[ACTION ITEM]: Write out each record exactly as given, but do not include the pictures.

[SOURCE RECORDS]:

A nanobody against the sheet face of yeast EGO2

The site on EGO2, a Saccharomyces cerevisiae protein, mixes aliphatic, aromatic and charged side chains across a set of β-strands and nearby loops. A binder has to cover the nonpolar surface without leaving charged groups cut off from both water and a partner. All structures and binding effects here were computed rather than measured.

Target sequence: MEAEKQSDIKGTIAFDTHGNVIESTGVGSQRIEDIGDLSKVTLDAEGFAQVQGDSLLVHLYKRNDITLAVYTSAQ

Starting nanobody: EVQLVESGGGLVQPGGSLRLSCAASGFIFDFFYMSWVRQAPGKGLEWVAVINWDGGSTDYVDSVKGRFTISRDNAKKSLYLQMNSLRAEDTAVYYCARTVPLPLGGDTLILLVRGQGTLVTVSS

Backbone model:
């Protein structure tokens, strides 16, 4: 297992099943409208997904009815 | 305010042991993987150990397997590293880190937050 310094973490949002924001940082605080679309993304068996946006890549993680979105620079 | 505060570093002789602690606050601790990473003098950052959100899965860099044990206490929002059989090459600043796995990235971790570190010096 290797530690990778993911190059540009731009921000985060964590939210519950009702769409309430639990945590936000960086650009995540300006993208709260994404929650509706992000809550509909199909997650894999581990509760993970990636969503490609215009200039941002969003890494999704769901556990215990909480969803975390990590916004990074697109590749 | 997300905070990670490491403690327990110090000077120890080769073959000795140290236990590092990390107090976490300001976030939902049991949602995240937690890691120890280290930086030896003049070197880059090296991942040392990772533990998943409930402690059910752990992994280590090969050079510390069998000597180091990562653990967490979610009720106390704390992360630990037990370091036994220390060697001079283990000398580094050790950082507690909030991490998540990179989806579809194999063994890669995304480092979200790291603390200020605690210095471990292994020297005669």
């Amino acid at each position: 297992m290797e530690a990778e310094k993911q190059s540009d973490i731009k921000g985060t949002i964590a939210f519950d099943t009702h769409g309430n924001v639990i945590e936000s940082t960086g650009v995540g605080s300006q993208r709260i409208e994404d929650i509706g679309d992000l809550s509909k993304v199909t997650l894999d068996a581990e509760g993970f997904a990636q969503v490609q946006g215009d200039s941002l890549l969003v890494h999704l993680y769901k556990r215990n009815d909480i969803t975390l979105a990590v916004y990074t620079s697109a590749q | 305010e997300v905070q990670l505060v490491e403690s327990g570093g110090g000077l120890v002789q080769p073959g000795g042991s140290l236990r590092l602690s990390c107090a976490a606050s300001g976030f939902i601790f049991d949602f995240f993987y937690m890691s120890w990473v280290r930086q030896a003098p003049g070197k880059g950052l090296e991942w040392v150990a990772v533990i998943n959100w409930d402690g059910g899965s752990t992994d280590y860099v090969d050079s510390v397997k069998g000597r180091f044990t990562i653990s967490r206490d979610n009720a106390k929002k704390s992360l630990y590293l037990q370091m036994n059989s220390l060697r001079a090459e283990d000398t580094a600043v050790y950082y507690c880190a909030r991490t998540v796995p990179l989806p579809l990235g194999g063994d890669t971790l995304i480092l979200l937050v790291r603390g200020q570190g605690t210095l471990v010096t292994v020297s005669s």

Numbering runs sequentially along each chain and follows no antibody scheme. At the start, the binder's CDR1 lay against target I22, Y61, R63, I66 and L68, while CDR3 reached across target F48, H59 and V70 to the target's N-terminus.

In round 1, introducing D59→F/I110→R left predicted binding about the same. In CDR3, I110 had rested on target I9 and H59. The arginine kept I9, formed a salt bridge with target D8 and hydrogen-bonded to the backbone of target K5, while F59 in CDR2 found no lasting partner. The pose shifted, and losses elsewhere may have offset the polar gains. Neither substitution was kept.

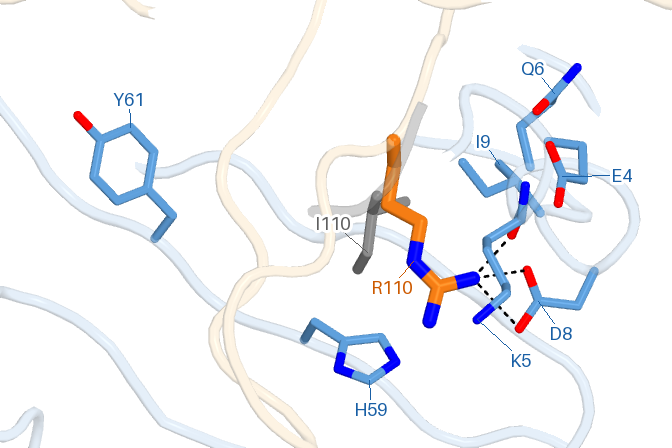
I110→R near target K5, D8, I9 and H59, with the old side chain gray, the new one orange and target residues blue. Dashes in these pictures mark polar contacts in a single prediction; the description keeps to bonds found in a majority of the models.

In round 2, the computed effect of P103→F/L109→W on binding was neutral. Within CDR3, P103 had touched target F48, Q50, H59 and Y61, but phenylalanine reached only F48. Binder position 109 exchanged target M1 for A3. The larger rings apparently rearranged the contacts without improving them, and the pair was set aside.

[RESPONSE]:
A nanobody against the sheet face of yeast EGO2

The site on EGO2, a Saccharomyces cerevisiae protein, mixes aliphatic, aromatic and charged side chains across a set of β-strands and nearby loops. A binder has to cover the nonpolar surface without leaving charged groups cut off from both water and a partner. All structures and binding effects here were computed rather than measured.

Target sequence: MEAEKQSDIKGTIAFDTHGNVIESTGVGSQRIEDIGDLSKVTLDAEGFAQVQGDSLLVHLYKRNDITLAVYTSAQ

Starting nanobody: EVQLVESGGGLVQPGGSLRLSCAASGFIFDFFYMSWVRQAPGKGLEWVAVINWDGGSTDYVDSVKGRFTISRDNAKKSLYLQMNSLRAEDTAVYYCARTVPLPLGGDTLILLVRGQGTLVTVSS

Backbone model:
């Protein structure tokens, strides 16, 4: 297992099943409208997904009815 | 305010042991993987150990397997590293880190937050 310094973490949002924001940082605080679309993304068996946006890549993680979105620079 | 505060570093002789602690606050601790990473003098950052959100899965860099044990206490929002059989090459600043796995990235971790570190010096 290797530690990778993911190059540009731009921000985060964590939210519950009702769409309430639990945590936000960086650009995540300006993208709260994404929650509706992000809550509909199909997650894999581990509760993970990636969503490609215009200039941002969003890494999704769901556990215990909480969803975390990590916004990074697109590749 | 997300905070990670490491403690327990110090000077120890080769073959000795140290236990590092990390107090976490300001976030939902049991949602995240937690890691120890280290930086030896003049070197880059090296991942040392990772533990998943409930402690059910752990992994280590090969050079510390069998000597180091990562653990967490979610009720106390704390992360630990037990370091036994220390060697001079283990000398580094050790950082507690909030991490998540990179989806579809194999063994890669995304480092979200790291603390200020605690210095471990292994020297005669």
């Amino acid at each position: 297992m290797e530690a990778e310094k993911q190059s540009d973490i731009k921000g985060t949002i964590a939210f519950d099943t009702h769409g309430n924001v639990i945590e936000s940082t960086g650009v995540g605080s300006q993208r709260i409208e994404d929650i509706g679309d992000l809550s509909k993304v199909t997650l894999d068996a581990e509760g993970f997904a990636q969503v490609q946006g215009d200039s941002l890549l969003v890494h999704l993680y769901k556990r215990n009815d909480i969803t975390l979105a990590v916004y990074t620079s697109a590749q | 305010e997300v905070q990670l505060v490491e403690s327990g570093g110090g000077l120890v002789q080769p073959g000795g042991s140290l236990r590092l602690s990390c107090a976490a606050s300001g976030f939902i601790f049991d949602f995240f993987y937690m890691s120890w990473v280290r930086q030896a003098p003049g070197k880059g950052l090296e991942w040392v150990a990772v533990i998943n959100w409930d402690g059910g899965s752990t992994d280590y860099v090969d050079s510390v397997k069998g000597r180091f044990t990562i653990s967490r206490d979610n009720a106390k929002k704390s992360l630990y590293l037990q370091m036994n059989s220390l060697r001079a090459e283990d000398t580094a600043v050790y950082y507690c880190a909030r991490t998540v796995p990179l989806p579809l990235g194999g063994d890669t971790l995304i480092l979200l937050v790291r603390g200020q570190g605690t210095l471990v010096t292994v020297s005669s």

Numbering runs sequentially along each chain and follows no antibody scheme. At the start, the binder's CDR1 lay against target I22, Y61, R63, I66 and L68, while CDR3 reached across target F48, H59 and V70 to the target's N-terminus.

In round 1, introducing D59→F/I110→R left predicted binding about the same. In CDR3, I110 had rested on target I9 and H59. The arginine kept I9, formed a salt bridge with target D8 and hydrogen-bonded to the backbone of target K5, while F59 in CDR2 found no lasting partner. The pose shifted, and losses elsewhere may have offset the polar gains. Neither substitution was kept.

I110→R near target K5, D8, I9 and H59, with the old side chain gray, the new one orange and target residues blue. Dashes in these pictures mark polar contacts in a single prediction; the description keeps to bonds found in a majority of the models.

In round 2, the computed effect of P103→F/L109→W on binding was neutral. Within CDR3, P103 had touched target F48, Q50, H59 and Y61, but phenylalanine reached only F48. Binder position 109 exchanged target M1 for A3. The larger rings apparently rearranged the contacts without improving them, and the pair was set aside.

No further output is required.